Der Frühling ist eine Circe
Die sich ihre Korsage aufknöpft
Und alle wortlos einlädt sich
an ihrer Üppigkeit zu laben.

Niemand vermag sich satt zu sehen

©Heike. Keuper-g // Feb. O7

überarbeitet 2011




Das erste Eis


Es war ein Sonntag, der mich mit seinem milden Wetter zu einem Ausflug nach Limburg an der Lahn animierte. Ich parkte mein Auto direkt auf dem Lahn - Parkplatz, in unmittelbarer Nähe der Altstadt.
Gemütlich schlenderte ich, Schaufenster für Schaufenster auf den belebten Marktplatz zu. Munter plappernde Menschen und Eis schleckende Kindermäuler weckten in mir das „Gute Laune Gen“.
So lockte die Frühlingssonne auch mich auf die Terrasse des Eis – Cafe ’s in Limburg.
Ich erhaschte den einzig freien Platz außen an der Brüstung auf der Aussichtsplattform über dem Haupteingang.
Die Bedienung hatte viel zutun, so nutzte ich die nichtsnutzige Zeit, mit dem Betrachten der vorbei stolzierenden Menschen, manche trugen ihre Pelze spazieren. Andere zeigten ihren Chic von Boss, Job, Coco Chanel, Karl Lagerfeld… oder…oder.
Limburg war schon immer ein liebreizendes, historisches Städtchen das auch von der so genannten High Society und anderen Spezies sehr begehrt wurde.
Neugierig und manchmal auch ein bisschen spöttisch verfolgte ich sie mit meinen Blicken, bis meine all meine Sinne an einer auffallend unauffälligen Person hängen blieb.
Es war ein alter Mann der vor mir stand, klein, gebeugt, gebrechlich.
Bekleidet war er mit einer grünen Strickjacke, darunter trug er einen lila - bunten Pullover. Seine Krummen Beine steckten in einer dunkelblauen, leicht verbeulte, abgetragenen Hose.
Ein dunkler Filzhut bedeckte sein spärlich wirkendes Haar.
Der alte Mann stand nahezu unbeweglich auf seinen Gehstock gestützt und wartete, ... und wartete... und wartete, während ich meinen Kaffee trank und sein seltsames Herumstehen beobachtete.

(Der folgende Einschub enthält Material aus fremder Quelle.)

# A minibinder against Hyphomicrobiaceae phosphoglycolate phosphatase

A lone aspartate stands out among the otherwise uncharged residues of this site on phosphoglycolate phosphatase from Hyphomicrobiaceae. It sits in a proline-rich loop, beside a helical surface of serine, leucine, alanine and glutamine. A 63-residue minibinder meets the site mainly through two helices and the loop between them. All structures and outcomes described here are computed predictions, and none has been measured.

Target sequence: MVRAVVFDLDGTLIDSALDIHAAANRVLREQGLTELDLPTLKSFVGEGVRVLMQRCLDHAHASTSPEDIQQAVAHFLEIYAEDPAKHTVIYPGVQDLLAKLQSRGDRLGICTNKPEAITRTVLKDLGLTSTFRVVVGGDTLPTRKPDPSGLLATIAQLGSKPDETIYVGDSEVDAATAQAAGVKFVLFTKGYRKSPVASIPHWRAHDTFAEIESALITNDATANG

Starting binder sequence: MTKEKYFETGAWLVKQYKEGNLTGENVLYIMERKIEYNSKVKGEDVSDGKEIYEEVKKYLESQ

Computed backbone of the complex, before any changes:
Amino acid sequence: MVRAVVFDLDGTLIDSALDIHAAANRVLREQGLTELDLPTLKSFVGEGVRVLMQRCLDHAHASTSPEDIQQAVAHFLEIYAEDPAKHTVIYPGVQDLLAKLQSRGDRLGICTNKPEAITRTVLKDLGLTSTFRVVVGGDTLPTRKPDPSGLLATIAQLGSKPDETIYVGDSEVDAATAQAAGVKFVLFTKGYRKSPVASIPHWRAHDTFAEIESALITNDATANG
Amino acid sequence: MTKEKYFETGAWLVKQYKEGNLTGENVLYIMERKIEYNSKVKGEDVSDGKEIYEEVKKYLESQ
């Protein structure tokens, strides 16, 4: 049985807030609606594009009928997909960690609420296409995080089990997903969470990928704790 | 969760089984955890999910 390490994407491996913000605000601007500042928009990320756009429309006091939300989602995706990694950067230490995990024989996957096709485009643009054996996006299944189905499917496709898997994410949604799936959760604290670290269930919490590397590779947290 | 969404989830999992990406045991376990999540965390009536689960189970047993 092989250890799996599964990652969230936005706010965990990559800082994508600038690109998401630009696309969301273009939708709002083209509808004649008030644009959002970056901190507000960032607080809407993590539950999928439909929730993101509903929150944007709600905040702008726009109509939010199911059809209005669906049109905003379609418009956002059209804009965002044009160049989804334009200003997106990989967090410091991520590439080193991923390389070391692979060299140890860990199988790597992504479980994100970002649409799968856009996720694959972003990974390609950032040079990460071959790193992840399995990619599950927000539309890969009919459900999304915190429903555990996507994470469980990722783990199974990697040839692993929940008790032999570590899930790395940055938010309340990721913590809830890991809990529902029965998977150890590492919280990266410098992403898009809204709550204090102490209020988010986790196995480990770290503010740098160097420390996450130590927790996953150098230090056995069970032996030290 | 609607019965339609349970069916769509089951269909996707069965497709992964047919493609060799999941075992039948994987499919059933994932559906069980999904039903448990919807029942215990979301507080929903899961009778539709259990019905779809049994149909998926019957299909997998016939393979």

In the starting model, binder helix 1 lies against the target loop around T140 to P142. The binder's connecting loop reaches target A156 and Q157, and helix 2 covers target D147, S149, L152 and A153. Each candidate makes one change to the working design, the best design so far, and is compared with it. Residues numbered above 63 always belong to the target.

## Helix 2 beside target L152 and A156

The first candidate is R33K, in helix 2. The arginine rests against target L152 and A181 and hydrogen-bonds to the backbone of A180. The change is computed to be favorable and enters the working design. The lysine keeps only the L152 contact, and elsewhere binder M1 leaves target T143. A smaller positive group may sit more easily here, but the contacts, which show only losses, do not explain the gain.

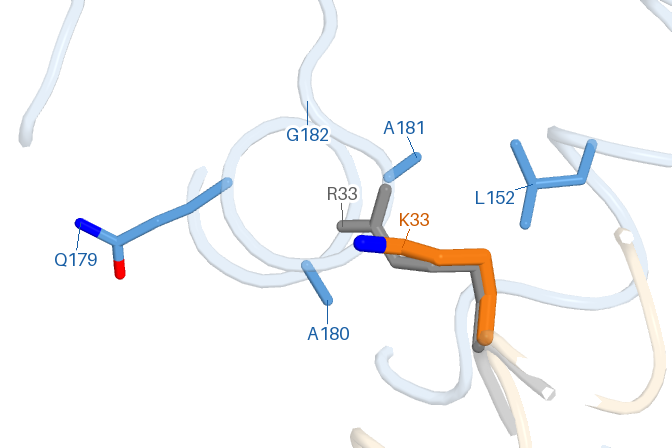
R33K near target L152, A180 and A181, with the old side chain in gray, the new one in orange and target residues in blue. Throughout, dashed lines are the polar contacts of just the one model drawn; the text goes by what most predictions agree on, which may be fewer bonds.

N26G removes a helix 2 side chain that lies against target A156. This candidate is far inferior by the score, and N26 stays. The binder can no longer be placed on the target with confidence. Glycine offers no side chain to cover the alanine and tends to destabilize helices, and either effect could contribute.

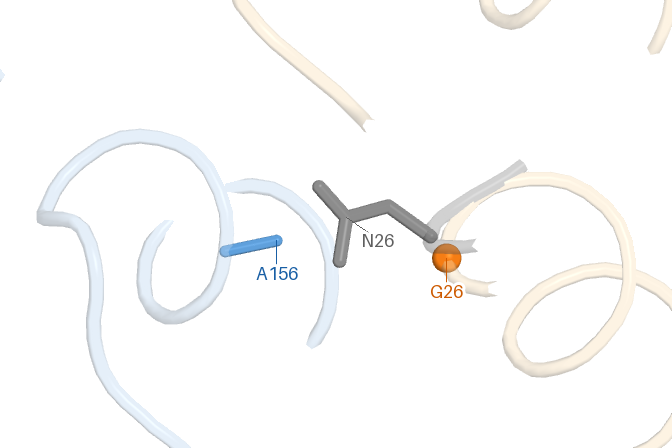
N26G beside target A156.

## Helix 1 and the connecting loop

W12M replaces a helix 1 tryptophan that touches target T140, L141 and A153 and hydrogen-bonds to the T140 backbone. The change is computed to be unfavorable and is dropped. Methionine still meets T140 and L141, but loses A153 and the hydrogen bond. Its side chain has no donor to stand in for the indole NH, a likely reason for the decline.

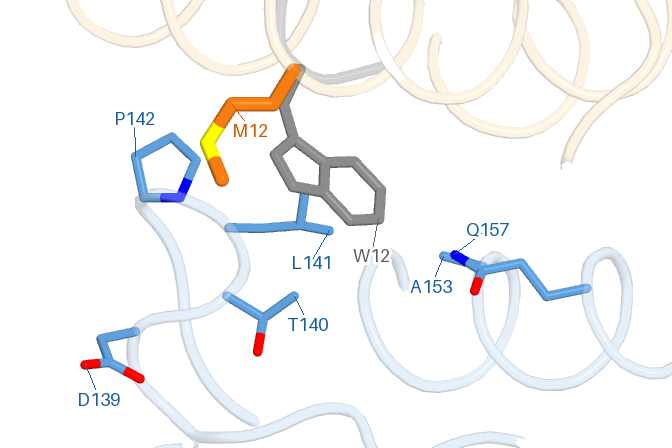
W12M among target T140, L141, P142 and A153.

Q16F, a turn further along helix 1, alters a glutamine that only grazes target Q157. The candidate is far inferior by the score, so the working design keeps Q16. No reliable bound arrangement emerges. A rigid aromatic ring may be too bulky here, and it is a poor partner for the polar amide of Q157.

Warum ging er nicht weiter? Worauf wartete der Alte?
War er verwirrt oder hatte er sich verirrt? Wusste er wirklich nicht was er wollte?
Er aber hielt seinen Blick unbeirrt auf die Türe gebannt, die am Fuß der Treppe weit offen stand.
Plötzlich erhellte sich sein Gesicht. Es wirkte wie von Sternen bestrahlt.
Das Glück stieg behutsamen Schrittes die Treppe empor. Eis löffelnd
steuerte „Sie“ auf ihn zu.

„Willst du dich nicht setzen, Anna?“
„ Nein, Frieder das haben sie, glaube ich, beim Eis im Pappbecher nicht so gern.“
Er reichte ihr seinen Arm und sie gingen gemeinsam ihres Weges.
Ihr kleiner Dialog klang wie eine Melodie.

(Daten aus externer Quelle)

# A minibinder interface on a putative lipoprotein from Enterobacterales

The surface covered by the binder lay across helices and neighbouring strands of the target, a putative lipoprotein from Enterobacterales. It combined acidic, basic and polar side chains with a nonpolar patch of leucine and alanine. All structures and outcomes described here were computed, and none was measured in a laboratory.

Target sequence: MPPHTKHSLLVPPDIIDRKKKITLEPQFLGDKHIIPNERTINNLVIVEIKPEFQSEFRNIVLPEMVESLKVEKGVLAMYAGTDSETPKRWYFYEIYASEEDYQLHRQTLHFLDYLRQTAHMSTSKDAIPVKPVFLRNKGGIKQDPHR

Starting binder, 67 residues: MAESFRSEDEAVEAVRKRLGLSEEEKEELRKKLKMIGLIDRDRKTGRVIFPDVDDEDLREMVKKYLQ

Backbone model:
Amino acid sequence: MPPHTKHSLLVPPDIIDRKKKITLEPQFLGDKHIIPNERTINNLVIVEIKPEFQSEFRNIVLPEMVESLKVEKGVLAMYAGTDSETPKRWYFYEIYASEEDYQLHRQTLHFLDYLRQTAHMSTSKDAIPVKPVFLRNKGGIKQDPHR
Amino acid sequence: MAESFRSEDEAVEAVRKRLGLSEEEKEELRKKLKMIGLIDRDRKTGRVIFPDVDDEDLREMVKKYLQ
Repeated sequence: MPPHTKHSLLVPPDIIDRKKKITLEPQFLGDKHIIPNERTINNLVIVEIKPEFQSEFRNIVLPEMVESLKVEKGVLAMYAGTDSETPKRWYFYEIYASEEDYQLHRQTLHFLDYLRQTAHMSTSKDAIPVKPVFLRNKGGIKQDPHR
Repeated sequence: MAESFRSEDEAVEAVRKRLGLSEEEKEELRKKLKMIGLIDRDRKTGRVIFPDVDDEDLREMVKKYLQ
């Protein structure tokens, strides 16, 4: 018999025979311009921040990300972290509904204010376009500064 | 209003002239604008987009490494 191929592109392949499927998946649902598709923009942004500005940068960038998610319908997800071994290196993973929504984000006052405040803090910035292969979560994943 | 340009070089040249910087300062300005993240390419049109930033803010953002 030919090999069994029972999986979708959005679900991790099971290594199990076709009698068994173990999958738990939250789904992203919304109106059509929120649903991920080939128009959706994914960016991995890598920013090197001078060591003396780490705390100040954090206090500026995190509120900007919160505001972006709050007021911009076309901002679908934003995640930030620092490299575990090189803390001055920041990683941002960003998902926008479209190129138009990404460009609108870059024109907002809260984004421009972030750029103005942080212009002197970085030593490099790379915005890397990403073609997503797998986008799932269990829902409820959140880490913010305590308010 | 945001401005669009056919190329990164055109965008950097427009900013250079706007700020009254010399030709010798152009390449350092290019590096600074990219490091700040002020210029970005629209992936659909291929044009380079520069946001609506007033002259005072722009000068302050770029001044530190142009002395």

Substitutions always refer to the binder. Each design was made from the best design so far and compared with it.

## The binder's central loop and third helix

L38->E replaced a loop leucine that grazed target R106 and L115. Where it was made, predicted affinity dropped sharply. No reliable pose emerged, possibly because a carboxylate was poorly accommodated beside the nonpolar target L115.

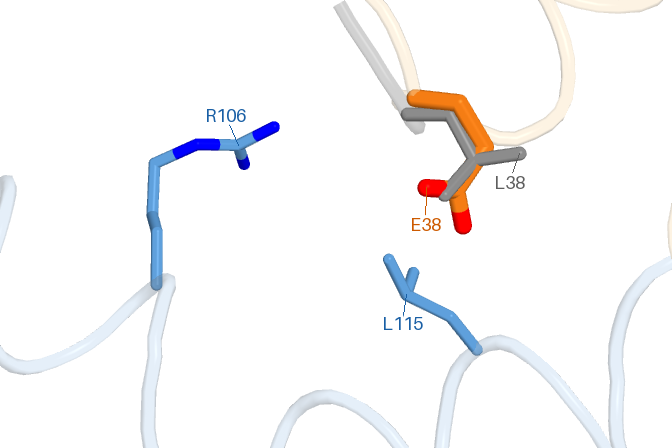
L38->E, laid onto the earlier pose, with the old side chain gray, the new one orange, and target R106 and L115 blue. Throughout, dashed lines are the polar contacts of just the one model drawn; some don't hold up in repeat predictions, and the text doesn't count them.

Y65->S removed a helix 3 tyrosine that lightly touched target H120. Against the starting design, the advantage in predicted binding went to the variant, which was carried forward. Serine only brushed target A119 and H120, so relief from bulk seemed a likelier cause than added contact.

Beide schenkten mir von ihrem Zauber.

Gesichter gezeichnet im Herbst des Lebens, doch die Augen strahlten im Frühling der Liebe.

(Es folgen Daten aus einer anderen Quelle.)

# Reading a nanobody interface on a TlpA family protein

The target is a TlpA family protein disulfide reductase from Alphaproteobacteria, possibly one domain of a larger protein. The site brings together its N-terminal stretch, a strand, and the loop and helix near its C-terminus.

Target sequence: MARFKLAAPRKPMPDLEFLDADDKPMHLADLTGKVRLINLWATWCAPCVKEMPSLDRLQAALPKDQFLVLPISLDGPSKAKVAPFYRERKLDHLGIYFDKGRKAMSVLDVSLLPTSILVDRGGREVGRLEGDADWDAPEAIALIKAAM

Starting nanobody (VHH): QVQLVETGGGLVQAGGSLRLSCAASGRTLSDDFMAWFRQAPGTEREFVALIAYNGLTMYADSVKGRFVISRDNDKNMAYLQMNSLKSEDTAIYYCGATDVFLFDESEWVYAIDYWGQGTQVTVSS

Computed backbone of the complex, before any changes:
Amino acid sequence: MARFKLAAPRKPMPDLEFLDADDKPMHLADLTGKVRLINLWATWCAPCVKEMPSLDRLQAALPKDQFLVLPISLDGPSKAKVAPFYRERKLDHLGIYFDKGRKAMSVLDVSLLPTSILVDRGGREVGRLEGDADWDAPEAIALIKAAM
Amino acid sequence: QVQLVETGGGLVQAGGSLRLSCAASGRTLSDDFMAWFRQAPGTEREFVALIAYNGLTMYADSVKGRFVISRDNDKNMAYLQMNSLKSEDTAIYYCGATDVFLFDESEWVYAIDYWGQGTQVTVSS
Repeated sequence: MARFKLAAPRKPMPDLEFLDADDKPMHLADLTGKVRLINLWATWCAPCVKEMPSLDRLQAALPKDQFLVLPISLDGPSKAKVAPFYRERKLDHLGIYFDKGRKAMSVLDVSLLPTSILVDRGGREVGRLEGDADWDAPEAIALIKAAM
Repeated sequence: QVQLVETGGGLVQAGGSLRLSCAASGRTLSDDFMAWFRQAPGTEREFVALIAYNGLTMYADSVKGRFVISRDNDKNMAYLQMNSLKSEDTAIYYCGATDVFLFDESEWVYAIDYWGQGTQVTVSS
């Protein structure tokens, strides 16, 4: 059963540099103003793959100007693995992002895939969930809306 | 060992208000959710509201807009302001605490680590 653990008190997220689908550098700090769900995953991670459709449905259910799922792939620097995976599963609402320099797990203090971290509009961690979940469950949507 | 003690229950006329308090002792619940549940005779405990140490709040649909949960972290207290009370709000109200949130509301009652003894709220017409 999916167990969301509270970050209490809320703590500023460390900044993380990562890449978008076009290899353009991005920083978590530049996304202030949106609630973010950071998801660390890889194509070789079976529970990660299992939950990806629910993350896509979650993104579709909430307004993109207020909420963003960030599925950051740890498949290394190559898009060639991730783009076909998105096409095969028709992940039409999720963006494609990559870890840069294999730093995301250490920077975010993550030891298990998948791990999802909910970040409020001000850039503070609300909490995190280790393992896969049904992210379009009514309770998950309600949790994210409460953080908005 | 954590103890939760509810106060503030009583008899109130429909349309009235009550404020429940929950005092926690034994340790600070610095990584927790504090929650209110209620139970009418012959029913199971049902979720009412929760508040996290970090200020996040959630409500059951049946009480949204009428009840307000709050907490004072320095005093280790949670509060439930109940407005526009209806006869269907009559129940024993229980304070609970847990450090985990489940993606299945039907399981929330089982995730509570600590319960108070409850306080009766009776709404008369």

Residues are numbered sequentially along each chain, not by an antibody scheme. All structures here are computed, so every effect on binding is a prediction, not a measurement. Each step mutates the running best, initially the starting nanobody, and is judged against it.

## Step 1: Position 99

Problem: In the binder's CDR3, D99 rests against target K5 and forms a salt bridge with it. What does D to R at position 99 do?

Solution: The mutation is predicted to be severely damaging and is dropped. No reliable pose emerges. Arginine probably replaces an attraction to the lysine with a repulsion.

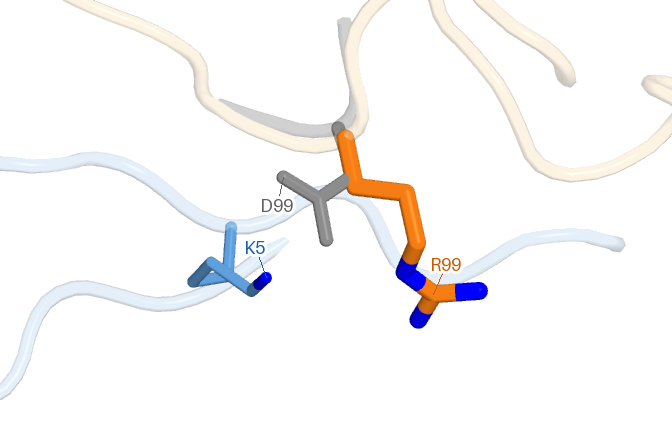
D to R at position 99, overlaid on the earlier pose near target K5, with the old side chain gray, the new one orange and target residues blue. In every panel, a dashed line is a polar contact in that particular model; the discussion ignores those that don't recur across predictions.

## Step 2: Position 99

Überarbeitete neue Version vom 22.1.2011


Frühlingstraum und andere Endlichkeiten

Es war ein herrlicher Frühlingstag. Petrus schien mir mal wieder hold gestimmt zu sein.
Ich stand auf dem Marktplatz, genoss diese stimulierenden Sonnenstrahlen. Überall Frühlingsduft und natürlich auch die vielfältigen Düfte, die ein Marktplatz sonst noch verbreitet.
Ich hatte mir einen von diesen rotbackigen Äpfeln gekauft. Schon lief mir das Wasser im Munde zusammen, beseelt von dem Wunsch, kräftig hinein zu beißen. Essen ist eine meiner Leidenschaften. Mir klingen Worte im Ohr wie: „Essen ist die Erotik des Alters“, sagte Herr Doktor einmal zu mir. “Ph, dachte ich“, so alt kann ich nicht werden, das ich Erotik durch Essen..., nein wirklich nicht“.
Gerade setzte ich zu einem herzhaften Biss in diese genussvolle Frucht an, als du mir direkt in mein Ohr hüpftest... durch Mark und Bein fuhrst, in meiner Magengegend für Turbulenzen sorgtest und ich ein wenig blass, zitternd innehielt und dabei mir das abgebissene Apfelstück fast im Hals stecken blieb.
Eine klangvolle Stimme, eine Stimme, die mich sofort mehr begehren lehrte als es ein Apfel je tun könnte.
Ich rang nach Atem, versuchte mich zu beruhigen. “Sollte ich es wagen? Sollte ich mich wirklich umdrehen?“, fragte ich mich. Ganz langsam, noch ein wenig verwirrt von.., oh, ich muss aufschauen..., du bist groß, ein nicht auffälliger Typ, aber dein Gesicht, eine seltsame Mischung aus weichen Zügen, hellwachen Augen und eine aristokratischer Nase. Dazu ein sinnlicher Mund gezeichnet durch aufgeworfene, wohlgeformte Lippen, ein Kussmund.
Es war Frühling.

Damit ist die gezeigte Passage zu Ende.